筛选机制与分割效应——中国高等教育投资城乡差异的一个理论分析,本文主要内容关键词为:城乡论文,效应论文,中国高等教育论文,差异论文,机制论文,此文献不代表本站观点,内容供学术参考,文章仅供参考阅读下载。
改革开放和恢复高考三十余年以来,高等教育已经是人力资本投资中备受关注的重要环节。目前,对于中国高等教育投资的研究,以教育投资回报率的实证分析为主。尤其是对城镇青年的高等教育投资回报率研究,已经取得了不少成果。Junsen Zhang等(2005)对1988-2001年间中国城镇教育回报进行的回归估计;Belton M.Fleisher等(2004)用CHIP88、CHIP95和CHIP02的数据对中国城镇地区的大学教育回报的回归估计;李雪松、赫克曼(2004)基于异质性与选择偏差对城镇青年的教育与收入数据进行的估计。他们都获得了相似的结论,即改革开放以来,中国城镇青年的高等教育投资回报率有了显著的提高。

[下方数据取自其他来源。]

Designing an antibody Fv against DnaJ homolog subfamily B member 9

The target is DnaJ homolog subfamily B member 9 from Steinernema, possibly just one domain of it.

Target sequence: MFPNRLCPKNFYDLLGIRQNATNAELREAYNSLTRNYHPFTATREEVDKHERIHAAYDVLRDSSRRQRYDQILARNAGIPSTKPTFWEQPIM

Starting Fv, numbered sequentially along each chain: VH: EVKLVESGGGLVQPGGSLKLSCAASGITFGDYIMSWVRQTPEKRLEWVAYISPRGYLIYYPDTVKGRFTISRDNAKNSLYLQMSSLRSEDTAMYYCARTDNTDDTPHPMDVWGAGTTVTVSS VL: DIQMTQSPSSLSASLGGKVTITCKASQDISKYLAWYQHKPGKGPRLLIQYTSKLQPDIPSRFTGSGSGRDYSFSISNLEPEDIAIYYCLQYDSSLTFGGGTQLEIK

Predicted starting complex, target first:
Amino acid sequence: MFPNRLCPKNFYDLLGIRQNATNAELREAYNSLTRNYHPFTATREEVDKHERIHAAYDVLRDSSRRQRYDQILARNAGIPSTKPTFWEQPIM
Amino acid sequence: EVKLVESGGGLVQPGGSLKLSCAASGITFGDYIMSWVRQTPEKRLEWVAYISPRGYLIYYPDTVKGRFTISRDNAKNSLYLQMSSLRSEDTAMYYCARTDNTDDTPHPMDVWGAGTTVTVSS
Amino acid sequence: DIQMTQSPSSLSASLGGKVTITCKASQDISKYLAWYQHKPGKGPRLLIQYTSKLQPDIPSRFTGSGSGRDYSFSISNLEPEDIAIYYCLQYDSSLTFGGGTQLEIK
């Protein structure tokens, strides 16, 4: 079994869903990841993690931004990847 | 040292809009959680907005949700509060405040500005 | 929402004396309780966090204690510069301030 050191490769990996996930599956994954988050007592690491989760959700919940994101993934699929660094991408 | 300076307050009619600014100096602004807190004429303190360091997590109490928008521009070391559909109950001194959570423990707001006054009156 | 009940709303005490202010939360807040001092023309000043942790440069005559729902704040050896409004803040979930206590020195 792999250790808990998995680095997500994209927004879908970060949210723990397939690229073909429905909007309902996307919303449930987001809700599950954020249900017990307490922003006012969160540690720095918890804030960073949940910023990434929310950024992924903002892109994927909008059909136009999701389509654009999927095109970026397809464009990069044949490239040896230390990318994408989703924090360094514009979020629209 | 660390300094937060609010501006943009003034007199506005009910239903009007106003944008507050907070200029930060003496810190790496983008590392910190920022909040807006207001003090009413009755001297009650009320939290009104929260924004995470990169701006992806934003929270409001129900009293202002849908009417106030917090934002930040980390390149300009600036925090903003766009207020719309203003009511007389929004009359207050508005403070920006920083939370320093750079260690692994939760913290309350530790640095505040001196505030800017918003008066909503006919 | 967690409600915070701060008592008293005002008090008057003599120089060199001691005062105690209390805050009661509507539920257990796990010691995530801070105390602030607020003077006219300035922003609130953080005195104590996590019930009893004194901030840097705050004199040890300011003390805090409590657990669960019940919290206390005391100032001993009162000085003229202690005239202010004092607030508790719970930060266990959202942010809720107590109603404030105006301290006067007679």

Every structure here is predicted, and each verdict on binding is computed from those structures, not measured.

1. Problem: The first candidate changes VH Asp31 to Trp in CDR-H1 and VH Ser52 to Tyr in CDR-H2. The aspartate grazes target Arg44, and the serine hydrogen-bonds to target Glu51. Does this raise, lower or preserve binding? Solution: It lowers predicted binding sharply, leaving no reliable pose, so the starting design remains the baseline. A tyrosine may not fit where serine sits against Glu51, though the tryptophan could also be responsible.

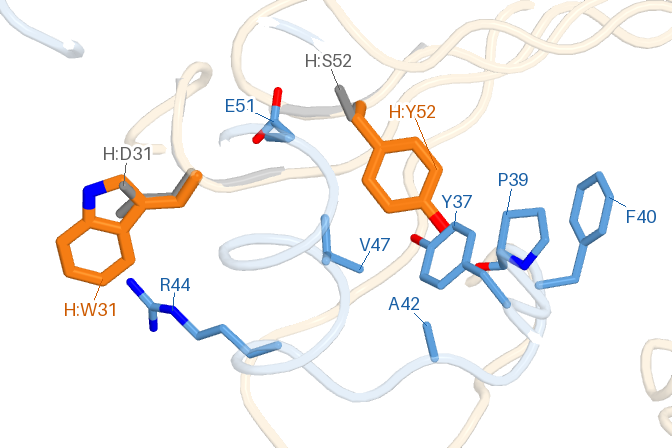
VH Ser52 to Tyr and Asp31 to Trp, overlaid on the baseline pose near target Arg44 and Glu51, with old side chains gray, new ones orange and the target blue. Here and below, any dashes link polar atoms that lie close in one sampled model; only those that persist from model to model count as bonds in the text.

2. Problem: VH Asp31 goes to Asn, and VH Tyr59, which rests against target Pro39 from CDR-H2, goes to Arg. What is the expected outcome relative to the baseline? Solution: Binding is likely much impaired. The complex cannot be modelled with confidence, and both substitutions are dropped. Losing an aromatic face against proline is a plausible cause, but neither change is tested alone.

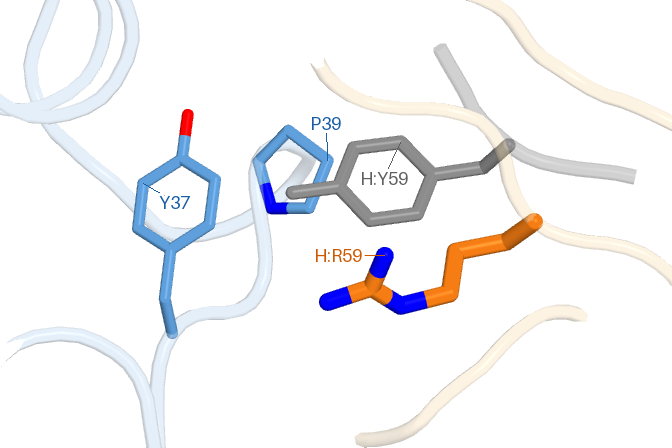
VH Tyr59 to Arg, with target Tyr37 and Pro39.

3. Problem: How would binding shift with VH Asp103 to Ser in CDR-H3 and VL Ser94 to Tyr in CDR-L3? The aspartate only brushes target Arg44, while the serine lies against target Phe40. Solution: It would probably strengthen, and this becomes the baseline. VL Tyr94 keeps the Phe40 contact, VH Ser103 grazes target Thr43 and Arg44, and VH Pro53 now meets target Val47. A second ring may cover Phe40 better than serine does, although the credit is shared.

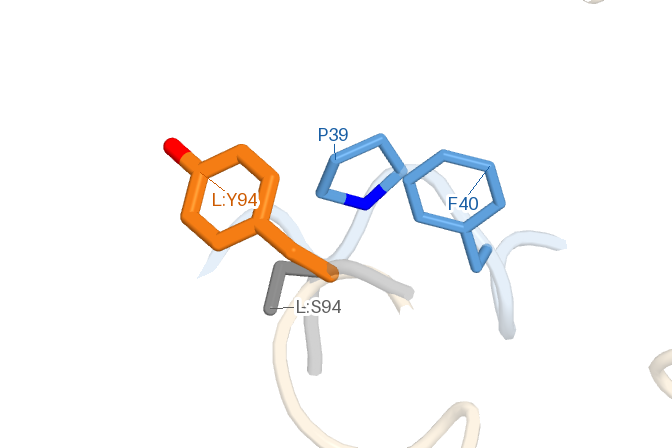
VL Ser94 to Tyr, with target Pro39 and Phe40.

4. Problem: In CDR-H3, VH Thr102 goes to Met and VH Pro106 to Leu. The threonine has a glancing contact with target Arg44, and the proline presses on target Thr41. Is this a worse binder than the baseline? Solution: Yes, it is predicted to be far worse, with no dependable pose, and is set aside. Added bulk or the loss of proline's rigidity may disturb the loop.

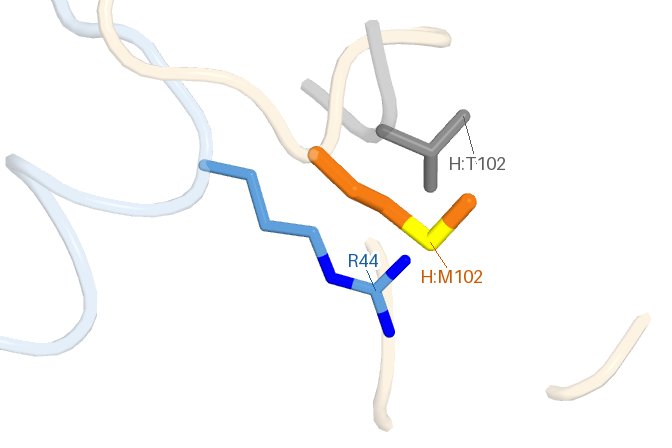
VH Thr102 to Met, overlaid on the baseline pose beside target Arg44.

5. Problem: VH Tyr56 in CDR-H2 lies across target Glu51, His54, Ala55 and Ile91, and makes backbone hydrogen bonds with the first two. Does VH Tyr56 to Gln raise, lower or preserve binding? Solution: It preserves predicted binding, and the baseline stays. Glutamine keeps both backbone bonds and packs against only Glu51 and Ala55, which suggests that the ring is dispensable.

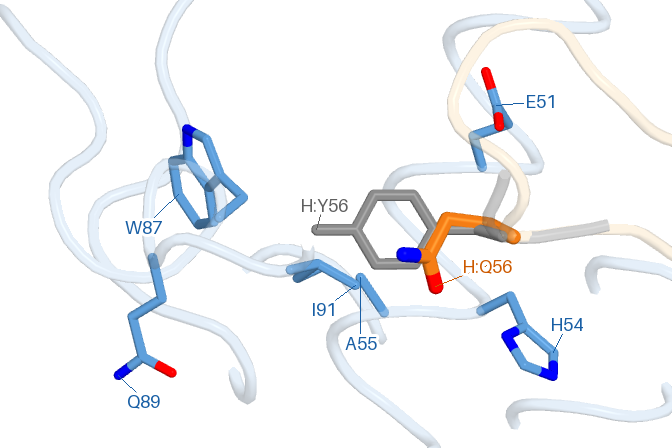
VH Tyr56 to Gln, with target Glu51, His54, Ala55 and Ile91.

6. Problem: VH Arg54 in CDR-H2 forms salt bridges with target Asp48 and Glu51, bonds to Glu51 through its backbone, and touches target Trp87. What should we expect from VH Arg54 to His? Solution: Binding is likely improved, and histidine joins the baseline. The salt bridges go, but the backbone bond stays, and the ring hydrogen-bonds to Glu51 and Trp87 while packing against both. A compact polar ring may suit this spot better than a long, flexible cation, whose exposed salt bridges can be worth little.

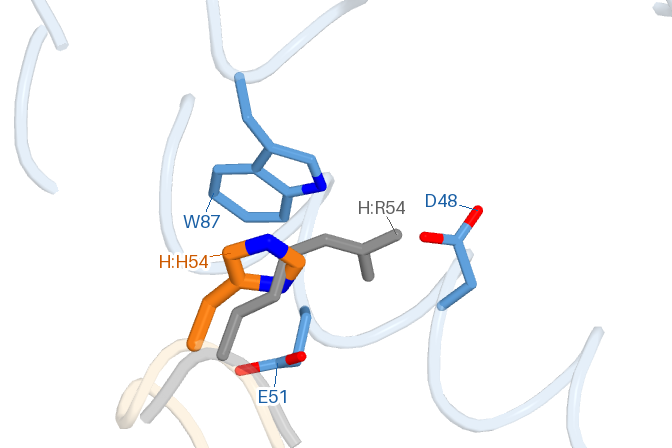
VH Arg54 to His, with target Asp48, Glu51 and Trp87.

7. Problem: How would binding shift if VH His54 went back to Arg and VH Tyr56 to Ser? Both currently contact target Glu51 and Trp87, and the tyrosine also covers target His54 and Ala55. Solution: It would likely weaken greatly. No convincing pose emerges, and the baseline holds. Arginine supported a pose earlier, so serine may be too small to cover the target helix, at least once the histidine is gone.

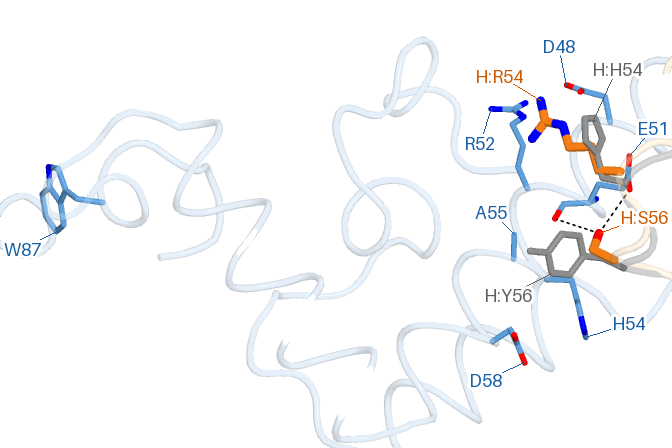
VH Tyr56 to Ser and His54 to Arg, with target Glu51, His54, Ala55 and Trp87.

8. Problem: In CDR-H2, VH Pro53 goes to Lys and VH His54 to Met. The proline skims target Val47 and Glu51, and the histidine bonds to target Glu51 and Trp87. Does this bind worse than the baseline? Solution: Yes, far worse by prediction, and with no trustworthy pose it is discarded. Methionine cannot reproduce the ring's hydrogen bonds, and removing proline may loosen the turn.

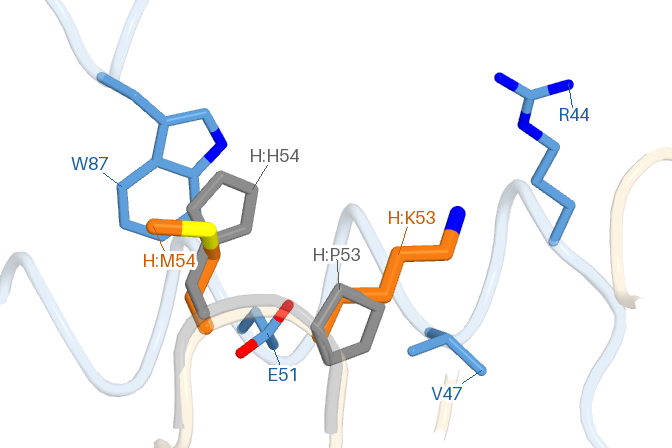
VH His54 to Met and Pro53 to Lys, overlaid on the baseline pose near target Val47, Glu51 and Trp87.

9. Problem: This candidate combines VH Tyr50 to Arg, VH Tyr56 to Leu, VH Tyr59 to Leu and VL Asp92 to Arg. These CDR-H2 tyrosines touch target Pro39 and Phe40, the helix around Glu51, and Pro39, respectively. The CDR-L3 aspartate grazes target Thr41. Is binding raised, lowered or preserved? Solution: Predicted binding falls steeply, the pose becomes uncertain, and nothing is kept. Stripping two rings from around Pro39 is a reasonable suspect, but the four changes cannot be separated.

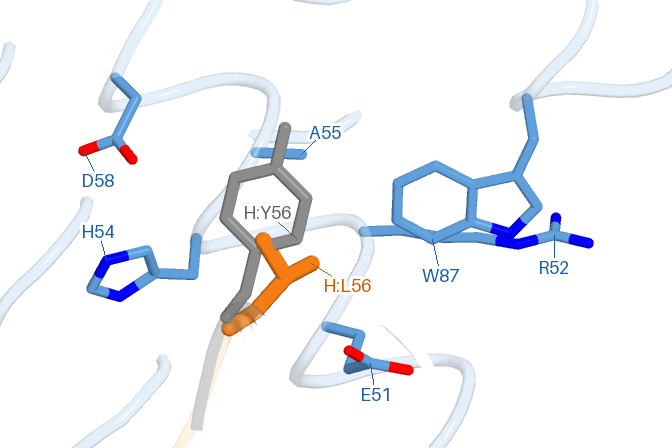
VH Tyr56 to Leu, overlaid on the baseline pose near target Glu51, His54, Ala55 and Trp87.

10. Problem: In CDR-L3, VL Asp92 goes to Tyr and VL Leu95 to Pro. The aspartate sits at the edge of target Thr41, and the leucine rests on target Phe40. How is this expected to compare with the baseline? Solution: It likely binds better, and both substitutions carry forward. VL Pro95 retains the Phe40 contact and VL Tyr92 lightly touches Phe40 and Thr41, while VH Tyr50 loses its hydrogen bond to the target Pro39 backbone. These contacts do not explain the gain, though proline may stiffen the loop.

但是,对高等教育投资的理论研究似乎还不多见,尤其是对于农村学生高等教育投资的研究更为阙如。高等教育中巨大的城乡差异一直存在,尽管始于1999年的大学扩招使高等教育由精英教育向大众普及①,这一差异却依然如故。从入学率看,从1999年到2003年,农村适龄人口高等教育入学率从1.4%增长到2.7%,城市适龄人口高等教育入学率从7.7%增长到26.5%。两者虽然都在增长,但城乡比值由1999年的5.5倍上升到2003年的9.8倍,差距逐步拉大②。城乡之间的差距随着学历升高呈逐渐增大之势。2008年,大学生中城市和农村生源所占的比例分别为82.3%和17.7%,城市中高中、中专、大专、本科、研究生学历人口的比例分别是农村的3.5倍、16.5倍、55.5倍、281.55倍、323倍③。要分析高等教育投资中城乡差异的成因及影响,必然要思考如下问题。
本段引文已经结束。